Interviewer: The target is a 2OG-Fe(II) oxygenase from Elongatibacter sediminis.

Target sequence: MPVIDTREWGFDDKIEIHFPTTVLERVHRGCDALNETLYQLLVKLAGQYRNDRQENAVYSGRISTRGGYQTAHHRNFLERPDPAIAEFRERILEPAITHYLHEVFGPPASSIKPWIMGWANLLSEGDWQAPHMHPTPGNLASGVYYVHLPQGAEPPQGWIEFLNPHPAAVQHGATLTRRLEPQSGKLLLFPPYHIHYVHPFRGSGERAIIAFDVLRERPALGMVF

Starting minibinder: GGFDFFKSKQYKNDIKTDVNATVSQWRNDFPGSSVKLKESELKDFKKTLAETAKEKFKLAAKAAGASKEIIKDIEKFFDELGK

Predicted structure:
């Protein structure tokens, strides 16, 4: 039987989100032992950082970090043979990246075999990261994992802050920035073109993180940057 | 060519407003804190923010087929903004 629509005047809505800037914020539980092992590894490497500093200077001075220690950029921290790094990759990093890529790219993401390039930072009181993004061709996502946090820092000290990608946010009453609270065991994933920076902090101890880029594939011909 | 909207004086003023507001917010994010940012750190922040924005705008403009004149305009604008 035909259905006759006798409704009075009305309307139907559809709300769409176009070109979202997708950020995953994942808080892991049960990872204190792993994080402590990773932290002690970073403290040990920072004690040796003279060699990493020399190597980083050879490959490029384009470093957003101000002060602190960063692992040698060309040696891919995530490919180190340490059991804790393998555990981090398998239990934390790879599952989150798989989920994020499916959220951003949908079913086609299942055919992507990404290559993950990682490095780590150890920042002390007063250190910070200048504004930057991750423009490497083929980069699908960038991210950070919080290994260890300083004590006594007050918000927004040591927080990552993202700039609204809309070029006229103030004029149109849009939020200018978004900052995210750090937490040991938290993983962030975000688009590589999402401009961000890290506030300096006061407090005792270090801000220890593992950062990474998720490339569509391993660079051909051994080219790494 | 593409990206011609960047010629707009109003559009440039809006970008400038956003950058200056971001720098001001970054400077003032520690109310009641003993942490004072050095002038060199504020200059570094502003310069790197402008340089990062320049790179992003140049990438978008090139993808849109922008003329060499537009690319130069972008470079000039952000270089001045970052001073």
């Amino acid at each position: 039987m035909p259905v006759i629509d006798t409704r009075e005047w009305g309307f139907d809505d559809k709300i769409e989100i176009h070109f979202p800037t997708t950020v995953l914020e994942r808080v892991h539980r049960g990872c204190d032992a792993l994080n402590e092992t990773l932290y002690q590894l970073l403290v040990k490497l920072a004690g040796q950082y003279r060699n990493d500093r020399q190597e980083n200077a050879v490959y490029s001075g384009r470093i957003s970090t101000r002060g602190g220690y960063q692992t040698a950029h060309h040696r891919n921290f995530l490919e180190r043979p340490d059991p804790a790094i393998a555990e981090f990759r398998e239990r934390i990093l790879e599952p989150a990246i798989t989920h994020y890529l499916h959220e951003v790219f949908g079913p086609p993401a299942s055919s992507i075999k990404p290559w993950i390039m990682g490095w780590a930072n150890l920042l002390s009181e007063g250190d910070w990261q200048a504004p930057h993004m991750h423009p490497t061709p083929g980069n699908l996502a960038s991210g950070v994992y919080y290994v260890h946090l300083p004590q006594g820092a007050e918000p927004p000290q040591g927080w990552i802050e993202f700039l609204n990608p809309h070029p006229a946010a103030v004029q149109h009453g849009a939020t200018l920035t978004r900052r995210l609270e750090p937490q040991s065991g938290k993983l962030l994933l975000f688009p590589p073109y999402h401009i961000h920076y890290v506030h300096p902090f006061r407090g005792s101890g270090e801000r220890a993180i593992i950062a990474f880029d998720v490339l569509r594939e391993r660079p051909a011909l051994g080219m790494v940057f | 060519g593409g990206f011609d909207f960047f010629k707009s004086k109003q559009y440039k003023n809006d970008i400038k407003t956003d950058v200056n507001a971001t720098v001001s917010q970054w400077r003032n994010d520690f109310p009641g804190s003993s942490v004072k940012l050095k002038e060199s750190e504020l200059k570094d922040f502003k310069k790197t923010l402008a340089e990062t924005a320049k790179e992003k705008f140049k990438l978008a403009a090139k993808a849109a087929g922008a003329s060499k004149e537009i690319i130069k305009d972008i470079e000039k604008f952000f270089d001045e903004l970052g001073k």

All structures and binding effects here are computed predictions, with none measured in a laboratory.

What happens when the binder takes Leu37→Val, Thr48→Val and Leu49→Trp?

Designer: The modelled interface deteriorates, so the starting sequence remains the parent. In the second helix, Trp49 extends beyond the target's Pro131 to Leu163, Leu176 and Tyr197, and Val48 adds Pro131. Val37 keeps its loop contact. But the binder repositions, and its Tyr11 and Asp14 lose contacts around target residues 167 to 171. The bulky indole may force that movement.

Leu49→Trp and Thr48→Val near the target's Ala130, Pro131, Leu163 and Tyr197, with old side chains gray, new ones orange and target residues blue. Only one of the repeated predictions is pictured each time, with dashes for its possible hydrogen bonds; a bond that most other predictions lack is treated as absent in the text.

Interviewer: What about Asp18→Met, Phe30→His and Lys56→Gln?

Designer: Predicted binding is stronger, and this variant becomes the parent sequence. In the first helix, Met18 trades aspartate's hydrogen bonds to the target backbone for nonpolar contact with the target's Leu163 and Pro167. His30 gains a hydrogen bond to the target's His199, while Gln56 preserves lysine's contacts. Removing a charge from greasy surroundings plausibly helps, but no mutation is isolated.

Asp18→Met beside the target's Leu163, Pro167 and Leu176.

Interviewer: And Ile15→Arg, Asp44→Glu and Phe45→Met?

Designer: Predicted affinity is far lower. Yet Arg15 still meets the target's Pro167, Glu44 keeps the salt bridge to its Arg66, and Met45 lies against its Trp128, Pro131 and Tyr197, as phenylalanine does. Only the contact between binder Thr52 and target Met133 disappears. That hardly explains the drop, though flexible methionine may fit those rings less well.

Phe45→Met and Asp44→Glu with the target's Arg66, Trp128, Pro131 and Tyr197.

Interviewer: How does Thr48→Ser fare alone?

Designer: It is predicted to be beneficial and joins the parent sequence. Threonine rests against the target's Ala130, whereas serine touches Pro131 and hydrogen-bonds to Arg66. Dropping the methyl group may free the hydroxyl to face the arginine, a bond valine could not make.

* * * * *

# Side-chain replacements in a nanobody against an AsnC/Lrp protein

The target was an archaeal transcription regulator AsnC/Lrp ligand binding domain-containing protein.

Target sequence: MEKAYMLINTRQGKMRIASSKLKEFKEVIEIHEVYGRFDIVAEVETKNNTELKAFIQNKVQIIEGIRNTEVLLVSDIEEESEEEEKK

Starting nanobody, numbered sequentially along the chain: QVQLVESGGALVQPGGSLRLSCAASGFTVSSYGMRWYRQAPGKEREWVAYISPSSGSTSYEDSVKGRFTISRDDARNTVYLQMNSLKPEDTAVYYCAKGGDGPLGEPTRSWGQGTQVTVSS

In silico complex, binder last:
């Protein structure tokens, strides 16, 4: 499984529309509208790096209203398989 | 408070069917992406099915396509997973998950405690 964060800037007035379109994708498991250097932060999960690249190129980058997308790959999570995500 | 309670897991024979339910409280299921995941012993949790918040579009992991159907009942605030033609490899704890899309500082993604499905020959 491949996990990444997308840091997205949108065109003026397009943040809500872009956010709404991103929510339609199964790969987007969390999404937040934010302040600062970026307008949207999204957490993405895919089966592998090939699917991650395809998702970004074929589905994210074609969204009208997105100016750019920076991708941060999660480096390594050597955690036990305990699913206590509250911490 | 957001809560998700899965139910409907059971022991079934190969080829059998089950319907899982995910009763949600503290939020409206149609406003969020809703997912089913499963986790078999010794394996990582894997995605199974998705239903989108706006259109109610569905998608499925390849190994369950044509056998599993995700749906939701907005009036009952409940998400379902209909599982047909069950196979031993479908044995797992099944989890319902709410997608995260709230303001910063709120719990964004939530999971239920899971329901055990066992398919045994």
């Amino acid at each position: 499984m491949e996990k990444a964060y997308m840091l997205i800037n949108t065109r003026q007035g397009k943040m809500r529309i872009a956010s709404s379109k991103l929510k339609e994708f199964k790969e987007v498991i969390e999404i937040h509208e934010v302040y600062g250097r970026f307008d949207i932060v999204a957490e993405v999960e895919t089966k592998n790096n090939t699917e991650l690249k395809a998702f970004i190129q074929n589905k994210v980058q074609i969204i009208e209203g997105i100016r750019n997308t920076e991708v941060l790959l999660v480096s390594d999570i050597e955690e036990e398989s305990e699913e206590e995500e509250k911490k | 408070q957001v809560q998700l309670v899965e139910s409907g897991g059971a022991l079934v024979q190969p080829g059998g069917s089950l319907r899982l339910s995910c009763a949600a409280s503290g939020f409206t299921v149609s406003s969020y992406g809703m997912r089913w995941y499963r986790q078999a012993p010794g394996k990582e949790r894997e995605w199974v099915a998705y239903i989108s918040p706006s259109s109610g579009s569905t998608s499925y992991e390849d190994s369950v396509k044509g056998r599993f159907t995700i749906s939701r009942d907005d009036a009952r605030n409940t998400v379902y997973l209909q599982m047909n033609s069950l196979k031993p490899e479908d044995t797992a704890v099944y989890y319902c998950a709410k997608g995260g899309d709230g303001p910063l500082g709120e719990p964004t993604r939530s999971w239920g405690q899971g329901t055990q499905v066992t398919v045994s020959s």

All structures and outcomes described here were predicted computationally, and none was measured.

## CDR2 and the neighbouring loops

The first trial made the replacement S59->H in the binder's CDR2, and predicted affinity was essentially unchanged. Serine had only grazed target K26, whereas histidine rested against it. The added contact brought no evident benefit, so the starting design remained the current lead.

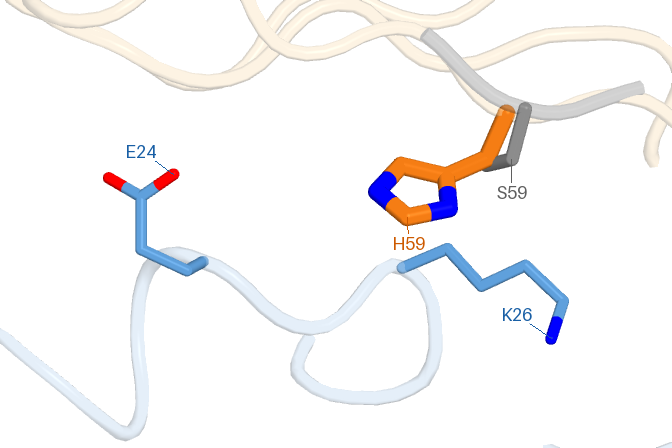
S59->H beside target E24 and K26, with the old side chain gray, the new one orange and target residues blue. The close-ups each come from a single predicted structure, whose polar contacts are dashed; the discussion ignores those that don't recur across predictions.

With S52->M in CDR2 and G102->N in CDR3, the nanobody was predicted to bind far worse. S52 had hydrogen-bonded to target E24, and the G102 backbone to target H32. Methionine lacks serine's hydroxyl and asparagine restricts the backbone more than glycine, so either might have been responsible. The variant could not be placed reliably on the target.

* * * * *

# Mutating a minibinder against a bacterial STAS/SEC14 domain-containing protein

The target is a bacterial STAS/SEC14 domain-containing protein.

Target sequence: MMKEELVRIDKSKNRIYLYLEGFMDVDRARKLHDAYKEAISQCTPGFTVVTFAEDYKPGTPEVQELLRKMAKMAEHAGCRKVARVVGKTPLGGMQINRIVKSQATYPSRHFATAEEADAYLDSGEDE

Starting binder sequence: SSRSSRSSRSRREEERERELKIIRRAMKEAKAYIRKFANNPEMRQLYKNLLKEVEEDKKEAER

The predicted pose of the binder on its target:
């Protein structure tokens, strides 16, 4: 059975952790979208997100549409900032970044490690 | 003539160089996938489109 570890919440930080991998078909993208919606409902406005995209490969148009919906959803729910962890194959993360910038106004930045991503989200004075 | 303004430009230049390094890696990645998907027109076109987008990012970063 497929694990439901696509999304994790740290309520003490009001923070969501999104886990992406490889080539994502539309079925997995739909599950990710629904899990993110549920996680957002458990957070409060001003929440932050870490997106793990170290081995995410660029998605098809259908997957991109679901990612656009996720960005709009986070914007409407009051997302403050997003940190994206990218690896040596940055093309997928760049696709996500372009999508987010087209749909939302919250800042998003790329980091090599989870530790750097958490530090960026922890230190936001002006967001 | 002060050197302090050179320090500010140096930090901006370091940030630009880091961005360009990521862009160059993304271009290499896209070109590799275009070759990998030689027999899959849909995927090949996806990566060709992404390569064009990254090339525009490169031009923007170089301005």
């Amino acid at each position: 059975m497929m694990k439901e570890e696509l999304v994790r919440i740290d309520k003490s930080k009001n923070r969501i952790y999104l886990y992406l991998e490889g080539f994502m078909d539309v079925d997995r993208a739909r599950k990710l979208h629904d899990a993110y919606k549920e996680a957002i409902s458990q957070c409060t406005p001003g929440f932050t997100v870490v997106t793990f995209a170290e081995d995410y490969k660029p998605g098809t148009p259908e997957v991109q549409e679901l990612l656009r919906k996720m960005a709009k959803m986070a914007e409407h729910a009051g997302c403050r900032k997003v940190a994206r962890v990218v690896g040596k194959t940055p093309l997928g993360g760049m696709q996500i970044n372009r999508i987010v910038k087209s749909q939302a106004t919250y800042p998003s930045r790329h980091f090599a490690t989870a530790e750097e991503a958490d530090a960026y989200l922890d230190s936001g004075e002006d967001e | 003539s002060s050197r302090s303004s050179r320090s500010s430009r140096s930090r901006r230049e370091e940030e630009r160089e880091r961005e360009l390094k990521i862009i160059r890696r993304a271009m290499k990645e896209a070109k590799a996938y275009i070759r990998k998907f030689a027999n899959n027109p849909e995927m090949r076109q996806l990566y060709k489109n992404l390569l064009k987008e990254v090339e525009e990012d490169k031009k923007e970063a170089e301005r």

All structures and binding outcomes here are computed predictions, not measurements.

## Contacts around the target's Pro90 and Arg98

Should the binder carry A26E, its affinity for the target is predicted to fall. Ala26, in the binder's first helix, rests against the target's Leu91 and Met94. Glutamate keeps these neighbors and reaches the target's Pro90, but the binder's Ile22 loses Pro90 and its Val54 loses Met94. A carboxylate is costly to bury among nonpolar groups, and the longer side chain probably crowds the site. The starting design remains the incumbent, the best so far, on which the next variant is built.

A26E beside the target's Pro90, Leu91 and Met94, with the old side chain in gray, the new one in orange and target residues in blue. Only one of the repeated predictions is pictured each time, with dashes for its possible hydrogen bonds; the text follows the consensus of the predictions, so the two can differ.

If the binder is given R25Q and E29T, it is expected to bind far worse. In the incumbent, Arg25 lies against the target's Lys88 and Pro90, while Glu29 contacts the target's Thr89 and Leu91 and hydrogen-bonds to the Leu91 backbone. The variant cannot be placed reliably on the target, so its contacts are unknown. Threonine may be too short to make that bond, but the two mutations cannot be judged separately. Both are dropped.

* * * * *

**Work order**
Print again the lines of the entries above that fall between the line holding "Designer: Predicted affinity" and the line holding "Designer: It is", inclusive, exactly as they stand.

**Worked solution**
Designer: Predicted affinity is far lower. Yet Arg15 still meets the target's Pro167, Glu44 keeps the salt bridge to its Arg66, and Met45 lies against its Trp128, Pro131 and Tyr197, as phenylalanine does. Only the contact between binder Thr52 and target Met133 disappears. That hardly explains the drop, though flexible methionine may fit those rings less well.

Phe45→Met and Asp44→Glu with the target's Arg66, Trp128, Pro131 and Tyr197.

Interviewer: How does Thr48→Ser fare alone?

Designer: It is predicted to be beneficial and joins the parent sequence. Threonine rests against the target's Ala130, whereas serine touches Pro131 and hydrogen-bonds to Arg66. Dropping the methyl group may free the hydroxyl to face the arginine, a bond valine could not make.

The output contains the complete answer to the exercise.